Куча усилий — прахом! Нет бы еще хоть часик потерпеть. Полчасика! Все бы отдала, чтобы увидеть его лицо, когда он попробует те итальянские печенья… Две партии загубила, прежде чем получила абсолютный идеал… И пирожное с манговой пропиткой… Господи, даже думать теперь противно. Мутит, и вкус во рту, как будто лизнула кошачий лоток…
— Конечно-конечно, я все попробую, — торопливо отозвался Веселовский и вылетел из номера.
Ничего он не попробует. Ни-че-го. Наверное, после ее излияний, не захочет и смотреть на выпечку…
Тем временем Валера разложил на кровати брезентовые носилки. Холодная клеенка, которую в детском саду подкладывали под простыню, чтобы дети не замочили матрас.
— Простите, а нельзя какое-нибудь обезболивающее? — Ника не хотела клянчить, но голос вышел писклявым, глаза жгло от слез.
— Симптоматику смажем, — почти ласково сказал мужик. — В больнице посмотрят и решат, что с вами делать. Да вы не волнуйтесь, тут минут пятнадцать ехать, там быстренько на стол — и все пройдет.
Врачи взялись за носилки, подняли. Жилистые руки женщины оказались на удивление сильными. Нике было неудобно, что ее тащут, как мешок с картошкой, и до ворот еще далеко. Она хоть и худела, но перышком не была.
— Может, я сама? — робко подала она голос.
Но никто не удостоил эту реплику ответом.
Валера был в головах, Ника видела его подбородок с тонкой белесой ниточкой шрама и пушистые волосы, лезущие из-под ворота, как сирень из-за забора. Теплый он, наверное.
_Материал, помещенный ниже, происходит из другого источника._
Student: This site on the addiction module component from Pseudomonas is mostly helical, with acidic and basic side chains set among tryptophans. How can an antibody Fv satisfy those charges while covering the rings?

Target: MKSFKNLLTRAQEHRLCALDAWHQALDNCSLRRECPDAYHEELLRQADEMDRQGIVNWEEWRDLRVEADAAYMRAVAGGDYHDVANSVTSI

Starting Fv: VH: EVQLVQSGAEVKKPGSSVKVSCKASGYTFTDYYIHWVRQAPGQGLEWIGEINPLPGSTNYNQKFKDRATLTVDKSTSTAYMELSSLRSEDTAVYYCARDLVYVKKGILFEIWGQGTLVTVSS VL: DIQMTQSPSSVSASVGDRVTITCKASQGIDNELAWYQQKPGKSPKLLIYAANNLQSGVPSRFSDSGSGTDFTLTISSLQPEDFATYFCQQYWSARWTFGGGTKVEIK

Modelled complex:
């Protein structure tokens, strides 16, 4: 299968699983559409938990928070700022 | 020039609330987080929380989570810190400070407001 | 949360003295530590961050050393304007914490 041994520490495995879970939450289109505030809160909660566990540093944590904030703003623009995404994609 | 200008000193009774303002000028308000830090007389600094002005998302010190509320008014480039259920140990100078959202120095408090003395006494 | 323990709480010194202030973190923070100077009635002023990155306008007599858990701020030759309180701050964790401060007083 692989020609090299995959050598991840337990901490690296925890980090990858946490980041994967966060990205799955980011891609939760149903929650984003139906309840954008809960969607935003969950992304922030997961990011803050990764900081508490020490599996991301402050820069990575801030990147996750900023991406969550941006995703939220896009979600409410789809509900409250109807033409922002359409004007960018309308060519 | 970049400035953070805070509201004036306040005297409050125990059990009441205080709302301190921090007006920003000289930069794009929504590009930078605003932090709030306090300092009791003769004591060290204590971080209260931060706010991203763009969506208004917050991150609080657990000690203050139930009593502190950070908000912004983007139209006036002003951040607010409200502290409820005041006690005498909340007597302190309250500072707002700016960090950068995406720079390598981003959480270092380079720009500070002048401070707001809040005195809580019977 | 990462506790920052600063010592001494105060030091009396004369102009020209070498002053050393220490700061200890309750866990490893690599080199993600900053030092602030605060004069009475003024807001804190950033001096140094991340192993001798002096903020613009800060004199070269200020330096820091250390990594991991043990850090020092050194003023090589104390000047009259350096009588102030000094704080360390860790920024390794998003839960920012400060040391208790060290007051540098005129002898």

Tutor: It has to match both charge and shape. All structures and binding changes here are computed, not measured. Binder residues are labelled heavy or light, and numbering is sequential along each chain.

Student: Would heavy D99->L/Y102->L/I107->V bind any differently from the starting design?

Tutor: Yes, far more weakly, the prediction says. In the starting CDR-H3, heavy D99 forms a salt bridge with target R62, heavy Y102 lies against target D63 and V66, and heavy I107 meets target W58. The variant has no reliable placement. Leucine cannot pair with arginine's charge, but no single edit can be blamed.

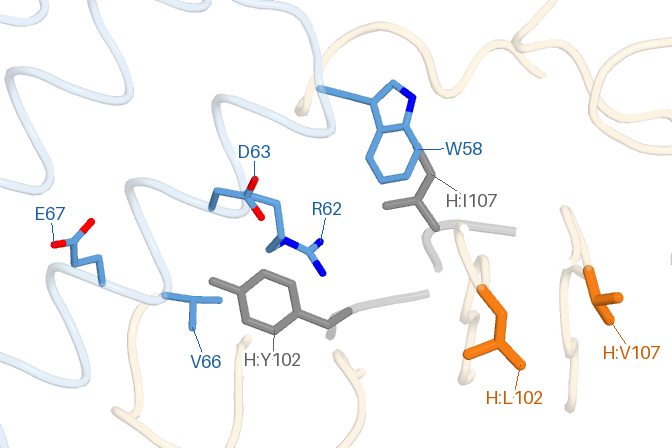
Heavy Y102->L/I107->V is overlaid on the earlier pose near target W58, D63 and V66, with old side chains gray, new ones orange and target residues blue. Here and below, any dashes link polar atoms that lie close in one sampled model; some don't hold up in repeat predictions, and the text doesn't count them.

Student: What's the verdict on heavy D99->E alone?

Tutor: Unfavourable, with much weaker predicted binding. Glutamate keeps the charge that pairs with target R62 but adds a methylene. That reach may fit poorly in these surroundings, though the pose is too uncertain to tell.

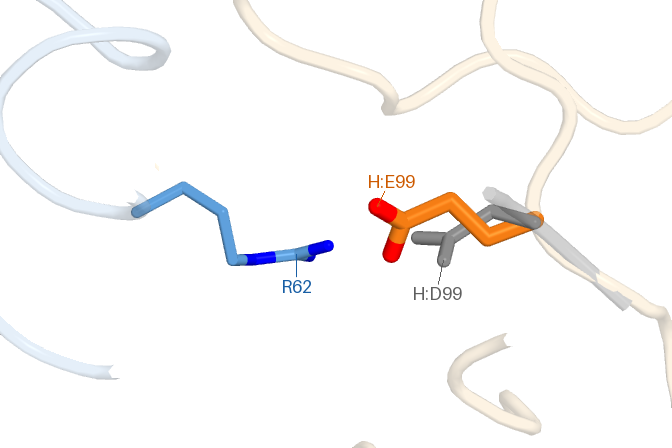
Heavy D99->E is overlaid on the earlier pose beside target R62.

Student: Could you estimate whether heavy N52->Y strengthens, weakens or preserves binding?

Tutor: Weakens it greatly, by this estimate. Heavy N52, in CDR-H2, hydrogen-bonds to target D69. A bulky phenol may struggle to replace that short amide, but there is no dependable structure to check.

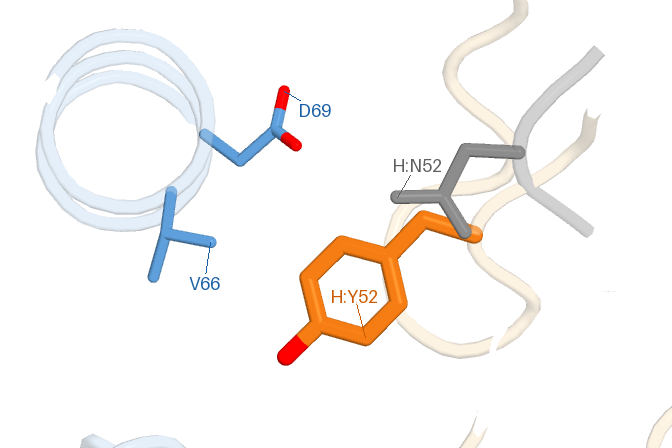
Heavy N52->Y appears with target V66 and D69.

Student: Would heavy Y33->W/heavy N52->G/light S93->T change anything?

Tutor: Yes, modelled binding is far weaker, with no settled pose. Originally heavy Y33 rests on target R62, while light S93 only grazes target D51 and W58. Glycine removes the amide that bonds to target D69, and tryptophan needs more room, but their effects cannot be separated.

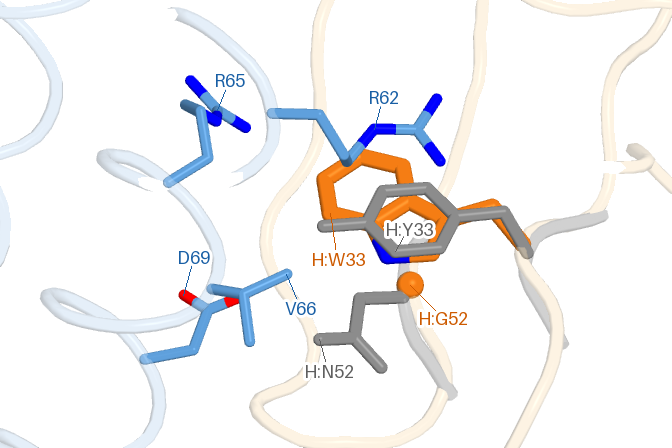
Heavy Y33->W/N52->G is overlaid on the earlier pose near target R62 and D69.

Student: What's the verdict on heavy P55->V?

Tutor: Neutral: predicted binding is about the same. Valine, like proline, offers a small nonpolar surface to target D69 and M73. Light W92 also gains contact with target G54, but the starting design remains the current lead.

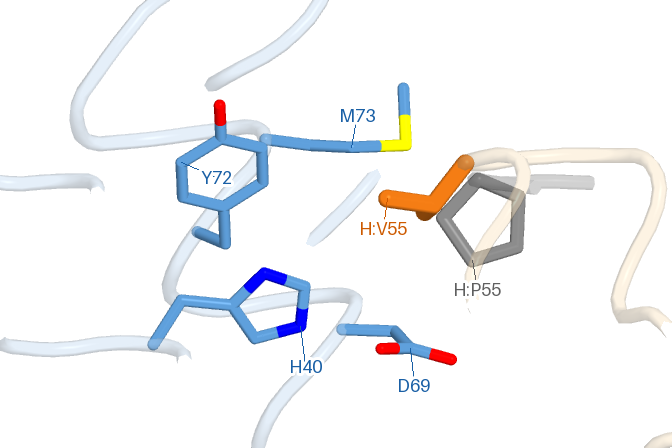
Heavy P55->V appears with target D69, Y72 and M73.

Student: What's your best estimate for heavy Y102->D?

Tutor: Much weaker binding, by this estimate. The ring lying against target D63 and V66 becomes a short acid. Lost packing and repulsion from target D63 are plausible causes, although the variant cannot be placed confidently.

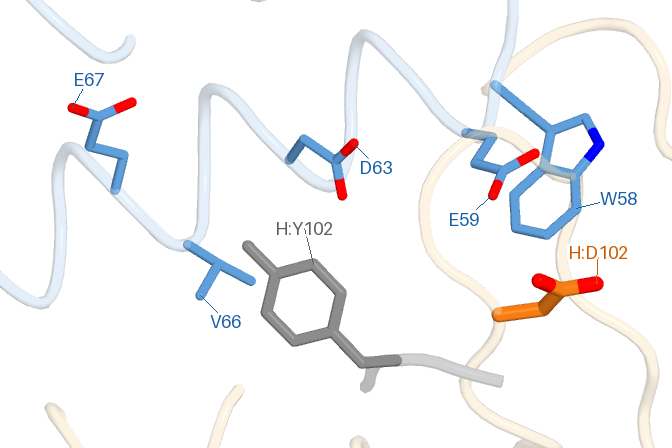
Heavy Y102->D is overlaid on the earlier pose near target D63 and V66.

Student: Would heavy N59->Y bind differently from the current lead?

Двери лифта разъехались, и медики сумели по диагонали вместиться со своей ношей. Вот, нашлись и плюсы, что все случилось здесь: в московский лифт они бы втроем и стоймя не вошли. Пришлось бы трястись по лестнице.
— Надо позвонить, чтобы готовили операционную, — вздохнула тетка.
— Разберутся, — бычья шея Валеры начала краснеть от напряжения, словно ему было тяжелее, чем коллеге.
Они вышли в холл, где уже толпились любопытные.
— Вот, держи, — Оксана суетливо пихнула Нике сумочку. — Ты в порядке?
— Будет через пару часов, — отрезала докторша. — Отойдите, не загораживайте проход.
— Может, я помогу нести? — вмешался курьер Вася.
— Донесем, — Валера багровел все сильнее, но сохранял достоинство.
Ника искала глазами Веселовского. Наверное, уже сидит в машине, собирается ехать следом. Такой надежный, и несмотря на свой статус, совершенно земной, родной, добрый… Где же? Пусть режут, потрошат ее, только бы знать, что он рядом. С ним не страшно…
— Оксана, — хрипло позвала Ника. — А ты не знаешь?..
И осеклась. Нельзя, чтобы они знали. Чтобы все поняли. И так будут мусолить: как это Карташова пробралась в номер шефа? На что это она, интересно, рассчитывала? И неважно, будут ли потом отношения. Если он одобрит инвестицию, все решат, что это услуга за услугу. А Ника была не из услужливых.
— Что? — сослуживица подняла брови, жалостливо поджала нижнюю губу.
Как будто в последний путь провожает!
— Ты не знаешь, мои пирожные народу понравились?